8:28 pm on 18 June 2010

The Waitangi Tribunal has been told that New Zealand's constitutional arrangements are based on a fairy tale.

The tribunal has been sitting at Waitangi this week, hearing Ngapuhi grievances involving the 1835 New Zealand Declaration of Independence and the Treaty of Waitangi.

The spokesperson for a number of Hokianga hapu, Haami Piripi, says New Zealand has fooled itself as a nation into believing that sovereignty was legitimately acquired by the Crown.

Mr Piripi says the evidence produced so far shows that Ngapuhi chiefs never dreamed of ceding sovereignty, and did not do so.

He says that means the stories told in the school curriculum, in public affairs and in the mass media about how New Zealand became one nation are incorrect.

That myth, he says, is one of the reasons New Zealand is so dysfunctional in terms of its Maori population - and it needs to be acknowledged and put right.

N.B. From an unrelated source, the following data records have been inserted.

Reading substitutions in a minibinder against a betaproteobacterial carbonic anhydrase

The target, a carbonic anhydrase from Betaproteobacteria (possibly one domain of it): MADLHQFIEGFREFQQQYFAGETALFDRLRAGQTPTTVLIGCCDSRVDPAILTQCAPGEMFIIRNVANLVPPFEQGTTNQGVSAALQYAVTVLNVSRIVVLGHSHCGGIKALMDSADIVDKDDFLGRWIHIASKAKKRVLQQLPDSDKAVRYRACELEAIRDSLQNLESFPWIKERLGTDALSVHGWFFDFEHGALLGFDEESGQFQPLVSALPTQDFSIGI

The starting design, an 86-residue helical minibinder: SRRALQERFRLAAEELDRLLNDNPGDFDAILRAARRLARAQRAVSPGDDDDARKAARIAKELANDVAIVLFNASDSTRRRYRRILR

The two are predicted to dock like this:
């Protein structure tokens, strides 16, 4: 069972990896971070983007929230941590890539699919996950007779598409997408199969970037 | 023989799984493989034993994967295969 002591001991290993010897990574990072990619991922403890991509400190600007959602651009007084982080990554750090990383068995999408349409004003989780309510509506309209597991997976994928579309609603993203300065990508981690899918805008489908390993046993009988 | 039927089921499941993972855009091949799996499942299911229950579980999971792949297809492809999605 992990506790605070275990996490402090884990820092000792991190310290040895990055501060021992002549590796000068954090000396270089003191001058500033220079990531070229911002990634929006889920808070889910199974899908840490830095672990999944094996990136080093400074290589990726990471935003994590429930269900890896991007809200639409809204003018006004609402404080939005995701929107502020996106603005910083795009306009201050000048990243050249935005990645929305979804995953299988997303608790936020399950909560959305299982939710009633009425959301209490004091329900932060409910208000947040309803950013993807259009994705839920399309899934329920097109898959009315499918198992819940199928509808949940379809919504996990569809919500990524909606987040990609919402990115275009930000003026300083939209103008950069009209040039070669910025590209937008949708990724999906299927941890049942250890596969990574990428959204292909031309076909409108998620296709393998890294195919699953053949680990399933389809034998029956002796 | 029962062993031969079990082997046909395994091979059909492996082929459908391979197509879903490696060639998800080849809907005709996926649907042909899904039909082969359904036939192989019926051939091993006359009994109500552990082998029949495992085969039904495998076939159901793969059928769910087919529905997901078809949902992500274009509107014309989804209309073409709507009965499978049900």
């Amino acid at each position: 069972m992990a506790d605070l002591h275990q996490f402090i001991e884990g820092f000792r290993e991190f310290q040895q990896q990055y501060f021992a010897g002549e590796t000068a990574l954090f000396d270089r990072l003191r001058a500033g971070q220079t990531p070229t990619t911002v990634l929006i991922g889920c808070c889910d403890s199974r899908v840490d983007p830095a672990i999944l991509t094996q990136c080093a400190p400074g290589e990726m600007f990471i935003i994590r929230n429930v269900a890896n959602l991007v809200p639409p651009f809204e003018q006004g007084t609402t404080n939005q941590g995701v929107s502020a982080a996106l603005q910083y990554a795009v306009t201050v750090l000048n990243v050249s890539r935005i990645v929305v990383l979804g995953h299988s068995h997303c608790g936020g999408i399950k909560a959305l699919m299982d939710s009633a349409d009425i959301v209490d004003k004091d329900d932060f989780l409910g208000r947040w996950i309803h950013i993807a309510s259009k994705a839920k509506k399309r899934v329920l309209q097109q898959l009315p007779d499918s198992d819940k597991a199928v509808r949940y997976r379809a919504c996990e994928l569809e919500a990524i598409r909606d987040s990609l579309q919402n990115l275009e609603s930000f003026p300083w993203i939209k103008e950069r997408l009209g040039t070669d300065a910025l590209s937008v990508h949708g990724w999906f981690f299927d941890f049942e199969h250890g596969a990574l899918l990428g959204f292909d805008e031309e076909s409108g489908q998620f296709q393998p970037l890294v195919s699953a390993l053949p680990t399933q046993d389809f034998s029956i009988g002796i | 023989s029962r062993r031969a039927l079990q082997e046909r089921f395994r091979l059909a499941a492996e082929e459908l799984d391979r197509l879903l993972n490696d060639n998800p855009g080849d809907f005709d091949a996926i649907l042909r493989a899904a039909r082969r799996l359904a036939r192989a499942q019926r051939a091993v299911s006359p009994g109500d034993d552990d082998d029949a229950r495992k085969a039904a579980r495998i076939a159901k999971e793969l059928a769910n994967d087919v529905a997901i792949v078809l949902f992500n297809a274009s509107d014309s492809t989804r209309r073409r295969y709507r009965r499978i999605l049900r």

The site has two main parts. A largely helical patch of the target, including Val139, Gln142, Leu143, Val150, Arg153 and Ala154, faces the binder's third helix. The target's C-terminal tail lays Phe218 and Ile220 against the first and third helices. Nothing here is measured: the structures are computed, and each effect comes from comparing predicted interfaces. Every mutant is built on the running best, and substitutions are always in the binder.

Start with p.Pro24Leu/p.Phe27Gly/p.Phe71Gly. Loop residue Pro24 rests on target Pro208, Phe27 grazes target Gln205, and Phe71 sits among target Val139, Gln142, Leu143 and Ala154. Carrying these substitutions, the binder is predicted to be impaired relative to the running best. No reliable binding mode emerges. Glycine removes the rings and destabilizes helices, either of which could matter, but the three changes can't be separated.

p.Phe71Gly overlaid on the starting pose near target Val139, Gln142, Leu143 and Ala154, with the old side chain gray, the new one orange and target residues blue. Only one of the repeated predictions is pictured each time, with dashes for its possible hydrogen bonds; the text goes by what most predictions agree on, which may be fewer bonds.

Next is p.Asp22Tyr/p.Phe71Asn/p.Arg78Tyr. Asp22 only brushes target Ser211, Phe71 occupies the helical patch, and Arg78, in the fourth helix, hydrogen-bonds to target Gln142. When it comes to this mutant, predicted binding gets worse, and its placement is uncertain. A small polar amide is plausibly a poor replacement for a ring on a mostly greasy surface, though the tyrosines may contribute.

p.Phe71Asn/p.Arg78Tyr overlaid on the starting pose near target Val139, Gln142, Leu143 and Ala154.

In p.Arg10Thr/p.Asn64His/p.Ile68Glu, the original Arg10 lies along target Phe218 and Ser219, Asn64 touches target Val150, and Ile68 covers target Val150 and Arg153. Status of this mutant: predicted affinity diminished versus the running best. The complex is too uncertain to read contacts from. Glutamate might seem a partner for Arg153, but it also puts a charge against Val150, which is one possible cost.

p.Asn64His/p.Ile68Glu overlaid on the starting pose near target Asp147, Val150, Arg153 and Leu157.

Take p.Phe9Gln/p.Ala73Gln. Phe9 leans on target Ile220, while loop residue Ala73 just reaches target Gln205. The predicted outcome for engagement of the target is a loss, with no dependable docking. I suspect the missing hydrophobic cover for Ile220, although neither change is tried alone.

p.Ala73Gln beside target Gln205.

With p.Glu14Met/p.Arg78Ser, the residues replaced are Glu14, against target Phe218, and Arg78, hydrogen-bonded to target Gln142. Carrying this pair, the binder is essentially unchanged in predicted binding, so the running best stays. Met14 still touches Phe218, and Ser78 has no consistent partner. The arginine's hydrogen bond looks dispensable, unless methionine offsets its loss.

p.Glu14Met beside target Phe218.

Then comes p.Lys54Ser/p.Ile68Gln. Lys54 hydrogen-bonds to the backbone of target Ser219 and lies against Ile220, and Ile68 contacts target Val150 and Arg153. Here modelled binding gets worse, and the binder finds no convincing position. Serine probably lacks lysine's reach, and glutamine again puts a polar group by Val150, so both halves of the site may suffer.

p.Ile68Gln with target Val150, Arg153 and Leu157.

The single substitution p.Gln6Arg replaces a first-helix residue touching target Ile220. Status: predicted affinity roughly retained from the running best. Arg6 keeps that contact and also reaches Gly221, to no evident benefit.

Intentions 'made clear' in letter

Earlier, Ngapuhi scholar Manuka Henare told the tribunal that Maori who signed the Treaty expected the British to help them build a state, rather than seize power.

Dr Henare said the chiefs' intentions were made very clear in a letter to Bishop Jean-Baptiste Pompallier, the first Catholic bishop stationed in New Zealand.

They told the bishop they thought of their fledgling nation as a ship and wanted a helmsman to help steer it - but in signing the Treaty they did not sell the ship.

The letter is known to historians, Dr Henare said, but has not featured in mainstream European histories about the Treaty period.

'More like a free-trade agreement'

Dr Henare contends that the Maori language of the Treaty - not the English translation - has to be understood in the context of Whakaputanga, the New Zealand Declaration of Independence signed five years earlier in 1835.

He says it was more like a free-trade agreement between two sovereign nations. Ngapuhi envisaged the British setting up a civil administration to keep order among settlers - while they, Ngapuhi, kept ultimate authority.

The hearing now adjourns to August, possibly in Hokianga.